*Exercise inputs*.
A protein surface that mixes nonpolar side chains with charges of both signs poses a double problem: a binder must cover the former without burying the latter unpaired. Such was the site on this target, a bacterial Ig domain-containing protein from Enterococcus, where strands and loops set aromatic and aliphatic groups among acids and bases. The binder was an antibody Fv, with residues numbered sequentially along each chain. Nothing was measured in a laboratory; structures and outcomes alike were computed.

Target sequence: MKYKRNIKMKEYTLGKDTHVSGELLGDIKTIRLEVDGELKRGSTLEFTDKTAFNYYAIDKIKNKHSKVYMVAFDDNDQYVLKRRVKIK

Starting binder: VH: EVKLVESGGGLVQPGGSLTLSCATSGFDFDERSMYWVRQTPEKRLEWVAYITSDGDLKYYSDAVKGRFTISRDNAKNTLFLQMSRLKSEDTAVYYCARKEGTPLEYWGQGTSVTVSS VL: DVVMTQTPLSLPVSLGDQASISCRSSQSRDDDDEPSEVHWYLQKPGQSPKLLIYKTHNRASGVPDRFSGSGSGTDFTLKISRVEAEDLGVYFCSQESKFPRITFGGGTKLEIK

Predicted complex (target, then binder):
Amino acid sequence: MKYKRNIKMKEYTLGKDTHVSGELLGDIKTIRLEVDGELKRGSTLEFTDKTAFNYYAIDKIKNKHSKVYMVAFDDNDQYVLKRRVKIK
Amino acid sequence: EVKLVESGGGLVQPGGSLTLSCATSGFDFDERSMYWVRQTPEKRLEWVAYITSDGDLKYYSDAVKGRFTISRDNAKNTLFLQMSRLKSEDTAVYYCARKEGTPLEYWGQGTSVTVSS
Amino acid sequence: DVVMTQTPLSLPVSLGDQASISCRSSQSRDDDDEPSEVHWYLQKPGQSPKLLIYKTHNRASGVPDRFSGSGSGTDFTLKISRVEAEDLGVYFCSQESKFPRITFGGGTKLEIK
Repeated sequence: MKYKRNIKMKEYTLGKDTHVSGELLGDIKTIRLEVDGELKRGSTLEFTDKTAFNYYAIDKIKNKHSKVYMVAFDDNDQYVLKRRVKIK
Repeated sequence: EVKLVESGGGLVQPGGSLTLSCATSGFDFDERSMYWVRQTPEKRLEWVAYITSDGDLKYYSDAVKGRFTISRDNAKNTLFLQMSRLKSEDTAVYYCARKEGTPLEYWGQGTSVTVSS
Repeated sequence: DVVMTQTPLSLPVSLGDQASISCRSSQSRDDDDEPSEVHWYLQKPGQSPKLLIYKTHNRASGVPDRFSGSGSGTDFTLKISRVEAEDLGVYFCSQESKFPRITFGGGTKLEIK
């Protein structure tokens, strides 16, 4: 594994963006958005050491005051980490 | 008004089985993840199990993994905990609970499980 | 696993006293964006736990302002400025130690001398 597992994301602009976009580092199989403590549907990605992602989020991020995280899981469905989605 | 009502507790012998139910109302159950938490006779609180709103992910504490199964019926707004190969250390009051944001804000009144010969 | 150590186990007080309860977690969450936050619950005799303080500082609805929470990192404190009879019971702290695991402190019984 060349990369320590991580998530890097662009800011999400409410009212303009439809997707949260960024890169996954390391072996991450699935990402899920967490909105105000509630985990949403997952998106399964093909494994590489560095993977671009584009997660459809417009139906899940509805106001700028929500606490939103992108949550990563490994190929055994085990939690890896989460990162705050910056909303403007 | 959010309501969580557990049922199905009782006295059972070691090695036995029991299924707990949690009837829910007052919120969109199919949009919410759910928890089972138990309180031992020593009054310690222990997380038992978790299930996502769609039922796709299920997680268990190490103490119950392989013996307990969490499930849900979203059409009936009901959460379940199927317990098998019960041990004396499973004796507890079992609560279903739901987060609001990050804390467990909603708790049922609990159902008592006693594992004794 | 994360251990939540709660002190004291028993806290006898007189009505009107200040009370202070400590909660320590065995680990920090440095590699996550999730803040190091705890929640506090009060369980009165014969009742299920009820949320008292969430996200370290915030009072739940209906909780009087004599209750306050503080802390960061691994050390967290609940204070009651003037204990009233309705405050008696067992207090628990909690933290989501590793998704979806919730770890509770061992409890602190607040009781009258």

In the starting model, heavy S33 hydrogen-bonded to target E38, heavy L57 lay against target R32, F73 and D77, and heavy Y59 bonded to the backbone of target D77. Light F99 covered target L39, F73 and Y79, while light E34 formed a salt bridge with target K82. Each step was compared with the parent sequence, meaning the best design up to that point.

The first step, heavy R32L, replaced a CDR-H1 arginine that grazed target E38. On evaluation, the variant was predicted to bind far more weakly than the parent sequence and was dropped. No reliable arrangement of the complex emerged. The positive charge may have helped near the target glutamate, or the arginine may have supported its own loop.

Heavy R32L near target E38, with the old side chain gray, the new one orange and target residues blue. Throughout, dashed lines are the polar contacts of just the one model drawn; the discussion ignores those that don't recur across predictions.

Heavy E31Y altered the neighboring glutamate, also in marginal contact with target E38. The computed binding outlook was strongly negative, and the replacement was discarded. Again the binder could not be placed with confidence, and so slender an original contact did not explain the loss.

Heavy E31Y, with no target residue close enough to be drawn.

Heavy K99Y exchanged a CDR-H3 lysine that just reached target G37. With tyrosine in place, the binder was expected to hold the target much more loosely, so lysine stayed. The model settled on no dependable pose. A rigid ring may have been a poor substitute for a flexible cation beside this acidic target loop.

*Assignment*. Repeat the listing above word for word, with no line missing.

*Problem solution*.
A protein surface that mixes nonpolar side chains with charges of both signs poses a double problem: a binder must cover the former without burying the latter unpaired. Such was the site on this target, a bacterial Ig domain-containing protein from Enterococcus, where strands and loops set aromatic and aliphatic groups among acids and bases. The binder was an antibody Fv, with residues numbered sequentially along each chain. Nothing was measured in a laboratory; structures and outcomes alike were computed.

Target sequence: MKYKRNIKMKEYTLGKDTHVSGELLGDIKTIRLEVDGELKRGSTLEFTDKTAFNYYAIDKIKNKHSKVYMVAFDDNDQYVLKRRVKIK

Starting binder: VH: EVKLVESGGGLVQPGGSLTLSCATSGFDFDERSMYWVRQTPEKRLEWVAYITSDGDLKYYSDAVKGRFTISRDNAKNTLFLQMSRLKSEDTAVYYCARKEGTPLEYWGQGTSVTVSS VL: DVVMTQTPLSLPVSLGDQASISCRSSQSRDDDDEPSEVHWYLQKPGQSPKLLIYKTHNRASGVPDRFSGSGSGTDFTLKISRVEAEDLGVYFCSQESKFPRITFGGGTKLEIK

Predicted complex (target, then binder):
Amino acid sequence: MKYKRNIKMKEYTLGKDTHVSGELLGDIKTIRLEVDGELKRGSTLEFTDKTAFNYYAIDKIKNKHSKVYMVAFDDNDQYVLKRRVKIK
Amino acid sequence: EVKLVESGGGLVQPGGSLTLSCATSGFDFDERSMYWVRQTPEKRLEWVAYITSDGDLKYYSDAVKGRFTISRDNAKNTLFLQMSRLKSEDTAVYYCARKEGTPLEYWGQGTSVTVSS
Amino acid sequence: DVVMTQTPLSLPVSLGDQASISCRSSQSRDDDDEPSEVHWYLQKPGQSPKLLIYKTHNRASGVPDRFSGSGSGTDFTLKISRVEAEDLGVYFCSQESKFPRITFGGGTKLEIK
Repeated sequence: MKYKRNIKMKEYTLGKDTHVSGELLGDIKTIRLEVDGELKRGSTLEFTDKTAFNYYAIDKIKNKHSKVYMVAFDDNDQYVLKRRVKIK
Repeated sequence: EVKLVESGGGLVQPGGSLTLSCATSGFDFDERSMYWVRQTPEKRLEWVAYITSDGDLKYYSDAVKGRFTISRDNAKNTLFLQMSRLKSEDTAVYYCARKEGTPLEYWGQGTSVTVSS
Repeated sequence: DVVMTQTPLSLPVSLGDQASISCRSSQSRDDDDEPSEVHWYLQKPGQSPKLLIYKTHNRASGVPDRFSGSGSGTDFTLKISRVEAEDLGVYFCSQESKFPRITFGGGTKLEIK
């Protein structure tokens, strides 16, 4: 594994963006958005050491005051980490 | 008004089985993840199990993994905990609970499980 | 696993006293964006736990302002400025130690001398 597992994301602009976009580092199989403590549907990605992602989020991020995280899981469905989605 | 009502507790012998139910109302159950938490006779609180709103992910504490199964019926707004190969250390009051944001804000009144010969 | 150590186990007080309860977690969450936050619950005799303080500082609805929470990192404190009879019971702290695991402190019984 060349990369320590991580998530890097662009800011999400409410009212303009439809997707949260960024890169996954390391072996991450699935990402899920967490909105105000509630985990949403997952998106399964093909494994590489560095993977671009584009997660459809417009139906899940509805106001700028929500606490939103992108949550990563490994190929055994085990939690890896989460990162705050910056909303403007 | 959010309501969580557990049922199905009782006295059972070691090695036995029991299924707990949690009837829910007052919120969109199919949009919410759910928890089972138990309180031992020593009054310690222990997380038992978790299930996502769609039922796709299920997680268990190490103490119950392989013996307990969490499930849900979203059409009936009901959460379940199927317990098998019960041990004396499973004796507890079992609560279903739901987060609001990050804390467990909603708790049922609990159902008592006693594992004794 | 994360251990939540709660002190004291028993806290006898007189009505009107200040009370202070400590909660320590065995680990920090440095590699996550999730803040190091705890929640506090009060369980009165014969009742299920009820949320008292969430996200370290915030009072739940209906909780009087004599209750306050503080802390960061691994050390967290609940204070009651003037204990009233309705405050008696067992207090628990909690933290989501590793998704979806919730770890509770061992409890602190607040009781009258």

In the starting model, heavy S33 hydrogen-bonded to target E38, heavy L57 lay against target R32, F73 and D77, and heavy Y59 bonded to the backbone of target D77. Light F99 covered target L39, F73 and Y79, while light E34 formed a salt bridge with target K82. Each step was compared with the parent sequence, meaning the best design up to that point.

The first step, heavy R32L, replaced a CDR-H1 arginine that grazed target E38. On evaluation, the variant was predicted to bind far more weakly than the parent sequence and was dropped. No reliable arrangement of the complex emerged. The positive charge may have helped near the target glutamate, or the arginine may have supported its own loop.

Heavy R32L near target E38, with the old side chain gray, the new one orange and target residues blue. Throughout, dashed lines are the polar contacts of just the one model drawn; the discussion ignores those that don't recur across predictions.

Heavy E31Y altered the neighboring glutamate, also in marginal contact with target E38. The computed binding outlook was strongly negative, and the replacement was discarded. Again the binder could not be placed with confidence, and so slender an original contact did not explain the loss.

Heavy E31Y, with no target residue close enough to be drawn.

Heavy K99Y exchanged a CDR-H3 lysine that just reached target G37. With tyrosine in place, the binder was expected to hold the target much more loosely, so lysine stayed. The model settled on no dependable pose. A rigid ring may have been a poor substitute for a flexible cation beside this acidic target loop.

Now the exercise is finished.